As the most abundant natural organic, renewable resource, cellulose comes from green terrestrial, seabed plants and animals. According to the source, plant cellulose is divided into cotton, wood, hemp, and various straw types. It is the main component of plant fiber cell walls; some are animal cellulose from animal bacteria, seabed organisms, and various animals. Due to climate and regional differences, the types of wood fibers owned by each country are also different for the industrial production of cellulose ether. The world’s leading natural wood fibers come from various softwoods and hardwoods. In addition to natural forests, there are also some cultivated softwood and hardwood species. Various other non-wood fiber raw materials, mainly grass plants, such as cereals (rice, wheat), straw, sugarcane bagasse, and bamboo, are also important sources of fiber but have yet to be fully utilized.

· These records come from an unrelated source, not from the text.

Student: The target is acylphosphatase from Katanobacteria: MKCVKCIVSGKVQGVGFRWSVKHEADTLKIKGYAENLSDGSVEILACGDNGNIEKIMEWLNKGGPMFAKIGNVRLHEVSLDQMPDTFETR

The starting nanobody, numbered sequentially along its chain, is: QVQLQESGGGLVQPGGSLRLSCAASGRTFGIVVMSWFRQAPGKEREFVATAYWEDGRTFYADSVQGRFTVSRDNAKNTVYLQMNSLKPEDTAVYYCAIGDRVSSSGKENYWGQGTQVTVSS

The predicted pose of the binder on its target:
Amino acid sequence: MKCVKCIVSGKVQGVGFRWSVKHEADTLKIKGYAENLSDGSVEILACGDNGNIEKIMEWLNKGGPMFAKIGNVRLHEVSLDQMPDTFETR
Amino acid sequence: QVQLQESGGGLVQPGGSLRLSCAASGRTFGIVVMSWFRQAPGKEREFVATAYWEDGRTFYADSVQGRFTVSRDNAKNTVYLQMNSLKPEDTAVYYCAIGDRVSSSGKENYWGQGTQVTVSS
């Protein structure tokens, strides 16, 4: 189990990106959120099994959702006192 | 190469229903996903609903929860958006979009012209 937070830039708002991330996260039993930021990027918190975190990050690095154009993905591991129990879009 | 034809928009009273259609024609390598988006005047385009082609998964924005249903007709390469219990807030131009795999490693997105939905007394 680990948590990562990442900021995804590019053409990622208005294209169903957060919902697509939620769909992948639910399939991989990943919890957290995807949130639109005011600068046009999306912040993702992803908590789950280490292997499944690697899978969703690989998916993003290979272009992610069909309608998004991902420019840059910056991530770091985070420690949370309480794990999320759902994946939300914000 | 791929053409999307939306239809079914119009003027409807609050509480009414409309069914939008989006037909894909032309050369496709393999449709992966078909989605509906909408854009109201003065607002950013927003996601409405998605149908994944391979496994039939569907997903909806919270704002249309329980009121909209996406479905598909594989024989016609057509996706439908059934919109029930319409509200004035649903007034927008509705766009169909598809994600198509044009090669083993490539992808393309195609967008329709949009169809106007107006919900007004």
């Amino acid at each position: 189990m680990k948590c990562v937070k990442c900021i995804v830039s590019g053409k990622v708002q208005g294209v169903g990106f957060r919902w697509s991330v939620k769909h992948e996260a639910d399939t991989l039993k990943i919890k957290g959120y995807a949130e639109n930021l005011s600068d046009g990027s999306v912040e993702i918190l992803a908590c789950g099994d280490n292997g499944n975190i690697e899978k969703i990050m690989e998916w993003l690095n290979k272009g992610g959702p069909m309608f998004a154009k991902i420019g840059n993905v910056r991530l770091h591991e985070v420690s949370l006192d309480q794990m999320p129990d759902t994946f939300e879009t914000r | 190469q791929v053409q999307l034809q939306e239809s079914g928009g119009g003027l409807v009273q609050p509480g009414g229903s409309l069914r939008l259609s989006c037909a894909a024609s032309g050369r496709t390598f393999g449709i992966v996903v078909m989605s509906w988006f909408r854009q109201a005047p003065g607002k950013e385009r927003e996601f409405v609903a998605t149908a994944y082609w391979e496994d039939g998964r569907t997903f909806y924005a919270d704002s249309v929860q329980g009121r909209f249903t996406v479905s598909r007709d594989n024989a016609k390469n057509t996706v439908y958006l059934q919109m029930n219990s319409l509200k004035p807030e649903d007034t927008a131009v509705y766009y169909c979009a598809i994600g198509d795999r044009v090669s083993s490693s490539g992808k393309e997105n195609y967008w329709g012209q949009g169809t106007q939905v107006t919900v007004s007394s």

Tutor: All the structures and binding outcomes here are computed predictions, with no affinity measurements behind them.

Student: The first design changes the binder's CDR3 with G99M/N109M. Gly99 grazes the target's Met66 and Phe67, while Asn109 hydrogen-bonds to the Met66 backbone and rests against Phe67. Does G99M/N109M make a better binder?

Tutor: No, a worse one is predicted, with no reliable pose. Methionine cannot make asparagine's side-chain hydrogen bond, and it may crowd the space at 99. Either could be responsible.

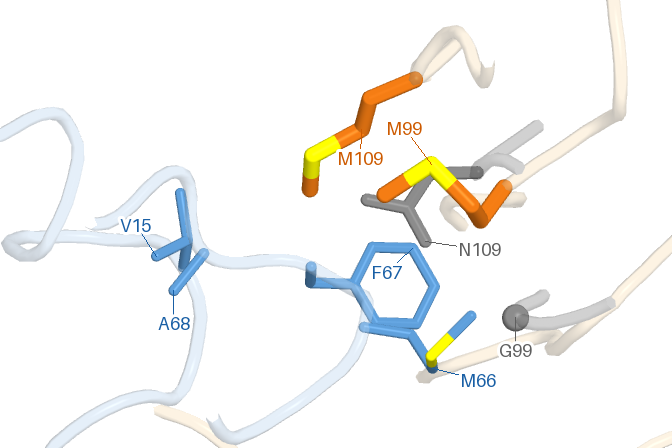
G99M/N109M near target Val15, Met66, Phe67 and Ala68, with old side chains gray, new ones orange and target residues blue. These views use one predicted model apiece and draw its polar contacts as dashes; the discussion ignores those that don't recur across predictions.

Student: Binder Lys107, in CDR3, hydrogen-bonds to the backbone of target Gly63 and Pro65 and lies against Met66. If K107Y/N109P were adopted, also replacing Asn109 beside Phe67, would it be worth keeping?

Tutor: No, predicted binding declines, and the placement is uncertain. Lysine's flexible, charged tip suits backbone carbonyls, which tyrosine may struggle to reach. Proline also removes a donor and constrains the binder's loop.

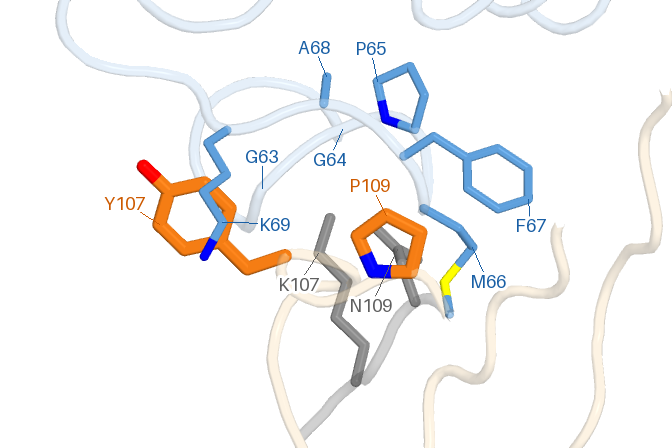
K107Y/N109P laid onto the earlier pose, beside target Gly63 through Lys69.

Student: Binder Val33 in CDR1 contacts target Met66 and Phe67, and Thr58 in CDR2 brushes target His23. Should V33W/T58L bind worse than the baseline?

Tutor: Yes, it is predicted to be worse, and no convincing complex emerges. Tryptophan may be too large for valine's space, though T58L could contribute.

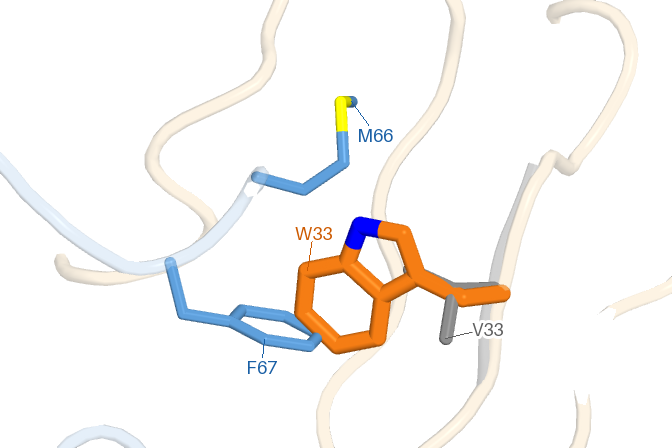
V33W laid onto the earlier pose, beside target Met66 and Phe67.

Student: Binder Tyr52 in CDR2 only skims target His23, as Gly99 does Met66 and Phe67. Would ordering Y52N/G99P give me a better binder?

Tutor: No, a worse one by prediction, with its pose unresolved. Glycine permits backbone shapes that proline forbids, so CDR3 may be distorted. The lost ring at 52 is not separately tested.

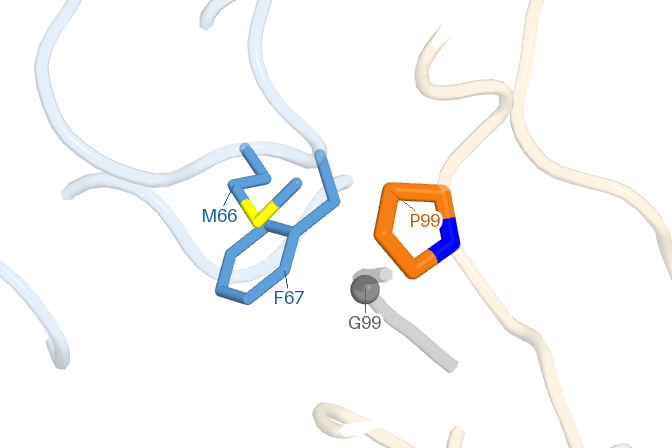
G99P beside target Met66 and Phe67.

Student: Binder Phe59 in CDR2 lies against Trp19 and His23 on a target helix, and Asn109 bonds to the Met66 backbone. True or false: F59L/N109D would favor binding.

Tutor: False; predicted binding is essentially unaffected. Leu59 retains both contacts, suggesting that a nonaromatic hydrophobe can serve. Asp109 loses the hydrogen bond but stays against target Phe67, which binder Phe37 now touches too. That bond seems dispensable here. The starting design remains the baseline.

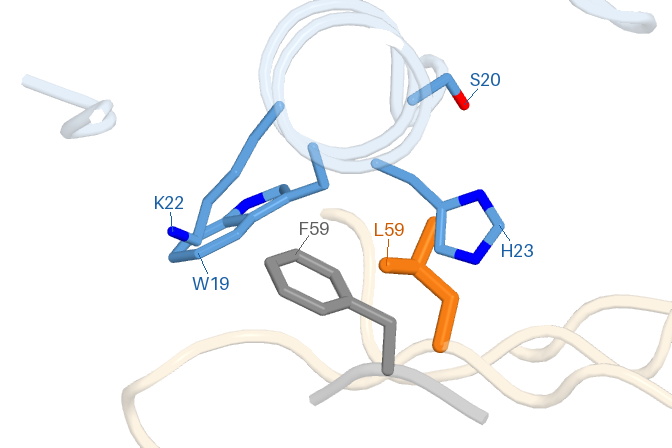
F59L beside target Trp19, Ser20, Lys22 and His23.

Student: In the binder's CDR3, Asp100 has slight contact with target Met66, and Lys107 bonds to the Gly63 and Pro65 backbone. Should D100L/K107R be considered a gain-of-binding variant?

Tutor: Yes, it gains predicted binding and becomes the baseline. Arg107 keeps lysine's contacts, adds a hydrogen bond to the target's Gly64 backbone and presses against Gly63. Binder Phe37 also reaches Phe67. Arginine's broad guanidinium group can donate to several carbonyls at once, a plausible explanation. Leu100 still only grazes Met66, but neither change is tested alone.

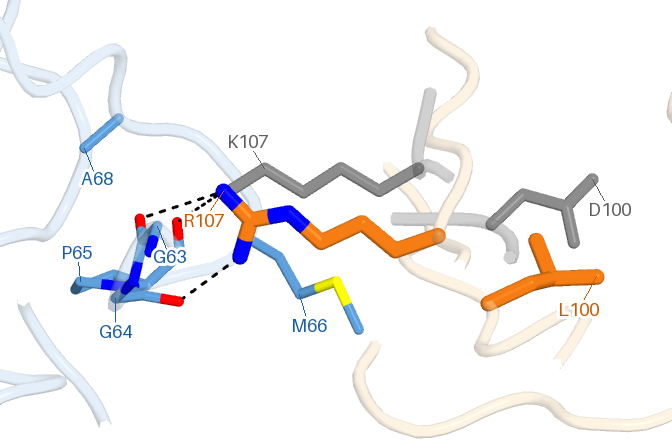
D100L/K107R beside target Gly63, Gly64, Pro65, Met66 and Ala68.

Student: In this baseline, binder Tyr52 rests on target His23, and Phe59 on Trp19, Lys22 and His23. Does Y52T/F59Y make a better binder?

The main methods of producing cellulose pulp from wood include bisulfite, sodium sulfite, and pre-hydrolysis Kraft processes. The purpose is first to dissolve hemicellulose and a large amount of residual lignin, then bleach and remove the residue, and finally obtain a purity pulp with high alpha-cellulose content. Various sulfurous acid pulping processes use sulfur dioxide as the primary method to remove lignin, changing the cation type, solution pH value, and cooking temperature. The acidic calcium bisulfite pulping process is used worldwide, but its use is limited due to the insoluble calcium sulfate produced during chemical regeneration. Later, so-called soluble cations were introduced, such as magnesium, sodium, and ammonium ions, and the solution pH value increased from 1 to 2 in the traditional calcium bisulfite process to 5 in the magnesium bisulfite process and even reached sodium bisulfite/sodium hydrogen sulfate conditions for sodium hydrogen process.
The acid bisulfite process and modified two- or three-step sodium sulfite processes, such as the Rauma process, played an essential role in the dissolution pulping industry for a long time, and the acid bisulfite process is still in use. The main feature of the multi-step process is that the bisulfite/sulfite stage and the alkaline stage alternate. The process can start or end with the alkaline stage. The latter requires alkaline extraction to reduce the residual hemicellulose content.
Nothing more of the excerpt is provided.